* [WHAT TO DO]: If a line in the records below contains the word "touches", copy it.

#### DATASET RECORDS ####

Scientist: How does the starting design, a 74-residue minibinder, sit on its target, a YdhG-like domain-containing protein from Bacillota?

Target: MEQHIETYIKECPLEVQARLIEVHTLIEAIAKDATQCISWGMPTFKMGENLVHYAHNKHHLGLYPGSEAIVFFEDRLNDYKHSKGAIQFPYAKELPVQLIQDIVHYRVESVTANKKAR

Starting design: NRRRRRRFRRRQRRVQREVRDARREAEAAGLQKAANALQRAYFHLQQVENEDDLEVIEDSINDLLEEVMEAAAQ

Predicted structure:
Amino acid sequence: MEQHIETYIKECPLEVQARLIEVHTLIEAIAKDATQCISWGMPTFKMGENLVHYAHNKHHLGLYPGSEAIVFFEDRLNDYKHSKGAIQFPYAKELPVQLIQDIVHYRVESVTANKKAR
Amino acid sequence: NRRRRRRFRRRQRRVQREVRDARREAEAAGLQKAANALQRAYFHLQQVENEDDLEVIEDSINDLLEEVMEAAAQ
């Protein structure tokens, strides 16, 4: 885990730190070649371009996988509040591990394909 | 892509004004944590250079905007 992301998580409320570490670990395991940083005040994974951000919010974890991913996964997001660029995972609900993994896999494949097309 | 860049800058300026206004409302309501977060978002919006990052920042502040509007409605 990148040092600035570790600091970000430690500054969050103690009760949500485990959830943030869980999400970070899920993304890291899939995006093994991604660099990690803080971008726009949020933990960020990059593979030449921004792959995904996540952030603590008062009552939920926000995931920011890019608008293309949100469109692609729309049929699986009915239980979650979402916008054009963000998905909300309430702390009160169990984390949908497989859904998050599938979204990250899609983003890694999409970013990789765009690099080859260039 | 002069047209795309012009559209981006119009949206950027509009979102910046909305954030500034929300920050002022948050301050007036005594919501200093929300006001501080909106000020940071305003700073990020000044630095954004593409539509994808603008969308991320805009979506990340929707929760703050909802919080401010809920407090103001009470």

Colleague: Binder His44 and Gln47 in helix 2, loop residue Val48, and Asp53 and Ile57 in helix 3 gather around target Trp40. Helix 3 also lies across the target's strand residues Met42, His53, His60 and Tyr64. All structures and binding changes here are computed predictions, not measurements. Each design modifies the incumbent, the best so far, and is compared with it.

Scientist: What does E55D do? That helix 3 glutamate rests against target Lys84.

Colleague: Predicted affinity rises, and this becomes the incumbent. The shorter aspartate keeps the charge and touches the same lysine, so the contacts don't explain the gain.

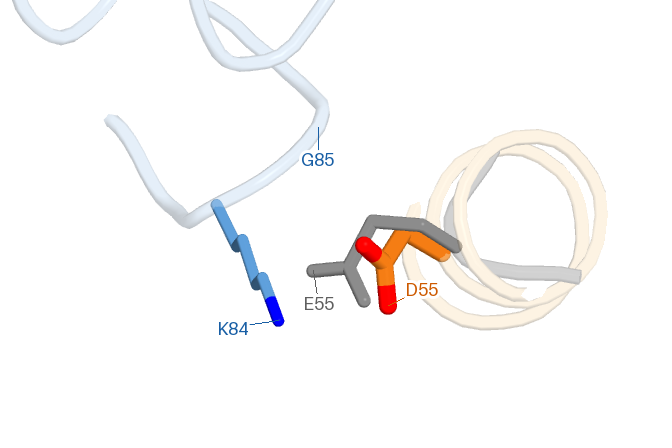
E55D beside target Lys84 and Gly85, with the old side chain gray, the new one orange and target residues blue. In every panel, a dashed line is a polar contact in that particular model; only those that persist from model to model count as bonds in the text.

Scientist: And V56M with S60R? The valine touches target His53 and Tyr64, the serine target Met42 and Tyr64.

####
#### DATASET RECORDS ####

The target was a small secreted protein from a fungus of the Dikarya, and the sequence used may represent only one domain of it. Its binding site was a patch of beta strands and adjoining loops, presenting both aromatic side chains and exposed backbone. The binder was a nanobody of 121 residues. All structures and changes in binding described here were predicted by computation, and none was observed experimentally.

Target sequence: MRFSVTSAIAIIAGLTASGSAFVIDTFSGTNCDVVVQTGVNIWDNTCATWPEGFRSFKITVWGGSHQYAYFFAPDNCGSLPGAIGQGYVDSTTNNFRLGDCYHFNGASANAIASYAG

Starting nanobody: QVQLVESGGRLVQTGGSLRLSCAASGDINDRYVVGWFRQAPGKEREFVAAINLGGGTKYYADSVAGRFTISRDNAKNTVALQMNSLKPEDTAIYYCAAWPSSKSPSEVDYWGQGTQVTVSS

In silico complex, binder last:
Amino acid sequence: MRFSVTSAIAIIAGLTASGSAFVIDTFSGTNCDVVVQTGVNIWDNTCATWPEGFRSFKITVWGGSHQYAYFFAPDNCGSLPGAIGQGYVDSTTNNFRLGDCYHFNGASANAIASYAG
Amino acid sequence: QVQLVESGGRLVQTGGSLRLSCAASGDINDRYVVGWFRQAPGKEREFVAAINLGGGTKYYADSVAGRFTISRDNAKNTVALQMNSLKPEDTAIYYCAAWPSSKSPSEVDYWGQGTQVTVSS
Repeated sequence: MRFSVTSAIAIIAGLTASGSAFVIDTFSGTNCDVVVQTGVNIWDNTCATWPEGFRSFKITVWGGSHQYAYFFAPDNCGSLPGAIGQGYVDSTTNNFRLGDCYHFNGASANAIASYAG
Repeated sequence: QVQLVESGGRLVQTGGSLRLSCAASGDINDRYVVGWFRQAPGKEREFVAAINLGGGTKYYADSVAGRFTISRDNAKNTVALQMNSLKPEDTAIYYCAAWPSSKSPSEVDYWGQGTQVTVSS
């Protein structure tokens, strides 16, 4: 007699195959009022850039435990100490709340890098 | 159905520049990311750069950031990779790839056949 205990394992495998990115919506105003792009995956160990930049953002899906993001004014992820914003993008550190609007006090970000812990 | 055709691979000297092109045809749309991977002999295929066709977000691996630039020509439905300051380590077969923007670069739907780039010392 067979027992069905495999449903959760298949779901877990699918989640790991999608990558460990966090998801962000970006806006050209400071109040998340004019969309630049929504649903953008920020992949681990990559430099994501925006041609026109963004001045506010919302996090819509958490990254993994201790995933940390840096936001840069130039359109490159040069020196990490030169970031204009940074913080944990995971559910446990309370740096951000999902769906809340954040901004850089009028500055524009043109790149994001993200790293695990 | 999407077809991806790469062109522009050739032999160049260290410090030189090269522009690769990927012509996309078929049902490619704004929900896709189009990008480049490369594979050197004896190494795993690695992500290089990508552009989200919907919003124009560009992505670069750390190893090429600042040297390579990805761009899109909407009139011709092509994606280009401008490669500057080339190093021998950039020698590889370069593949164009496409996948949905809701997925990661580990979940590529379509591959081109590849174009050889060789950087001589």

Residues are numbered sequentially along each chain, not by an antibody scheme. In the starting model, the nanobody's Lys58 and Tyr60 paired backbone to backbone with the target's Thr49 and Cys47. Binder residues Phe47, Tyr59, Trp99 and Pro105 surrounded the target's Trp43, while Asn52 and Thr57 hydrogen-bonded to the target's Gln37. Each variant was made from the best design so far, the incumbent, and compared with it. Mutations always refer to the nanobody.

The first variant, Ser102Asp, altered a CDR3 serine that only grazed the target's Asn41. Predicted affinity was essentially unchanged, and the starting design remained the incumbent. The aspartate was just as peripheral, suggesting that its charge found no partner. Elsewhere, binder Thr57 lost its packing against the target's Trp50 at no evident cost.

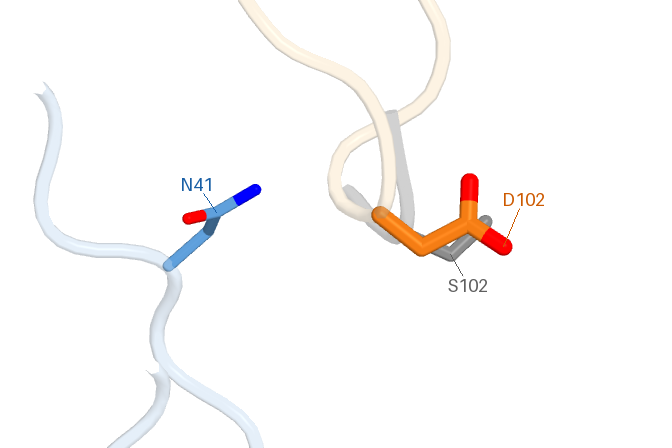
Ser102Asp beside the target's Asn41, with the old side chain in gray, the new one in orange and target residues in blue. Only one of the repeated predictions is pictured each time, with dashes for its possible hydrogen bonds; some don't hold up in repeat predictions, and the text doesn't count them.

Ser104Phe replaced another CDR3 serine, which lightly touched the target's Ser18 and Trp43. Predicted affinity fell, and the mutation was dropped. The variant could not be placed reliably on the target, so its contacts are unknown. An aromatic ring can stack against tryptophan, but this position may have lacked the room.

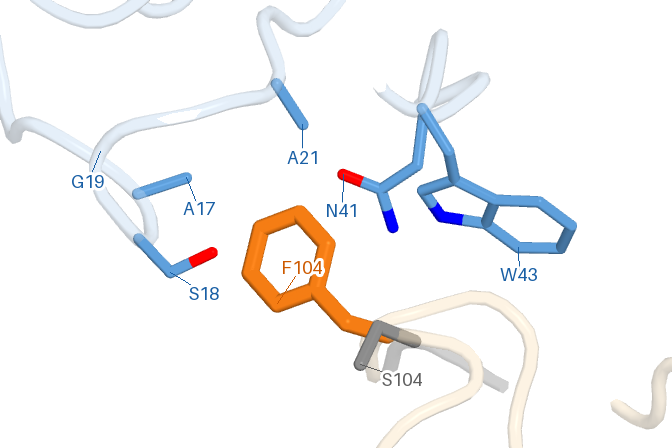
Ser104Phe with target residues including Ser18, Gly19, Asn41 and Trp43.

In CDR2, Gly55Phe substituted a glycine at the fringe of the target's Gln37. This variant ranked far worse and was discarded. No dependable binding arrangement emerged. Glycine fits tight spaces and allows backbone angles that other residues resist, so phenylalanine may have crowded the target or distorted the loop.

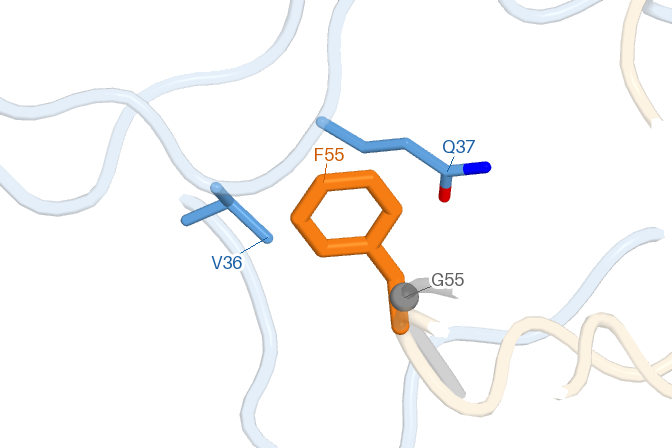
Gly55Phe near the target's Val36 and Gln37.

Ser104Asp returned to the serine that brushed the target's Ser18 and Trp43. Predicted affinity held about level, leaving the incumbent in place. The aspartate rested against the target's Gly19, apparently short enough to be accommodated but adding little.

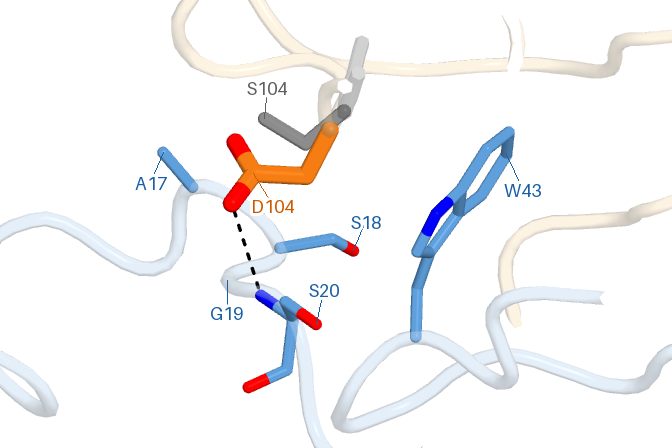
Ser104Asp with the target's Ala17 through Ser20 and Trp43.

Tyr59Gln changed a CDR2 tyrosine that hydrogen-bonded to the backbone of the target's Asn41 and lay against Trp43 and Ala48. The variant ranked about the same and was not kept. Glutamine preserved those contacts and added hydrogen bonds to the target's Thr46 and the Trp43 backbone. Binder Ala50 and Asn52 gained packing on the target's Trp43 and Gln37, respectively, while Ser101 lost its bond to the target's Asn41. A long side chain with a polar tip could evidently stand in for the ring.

####

* [RESULT]:
Colleague: Predicted affinity rises, and this becomes the incumbent. The shorter aspartate keeps the charge and touches the same lysine, so the contacts don't explain the gain.
Scientist: And V56M with S60R? The valine touches target His53 and Tyr64, the serine target Met42 and Tyr64.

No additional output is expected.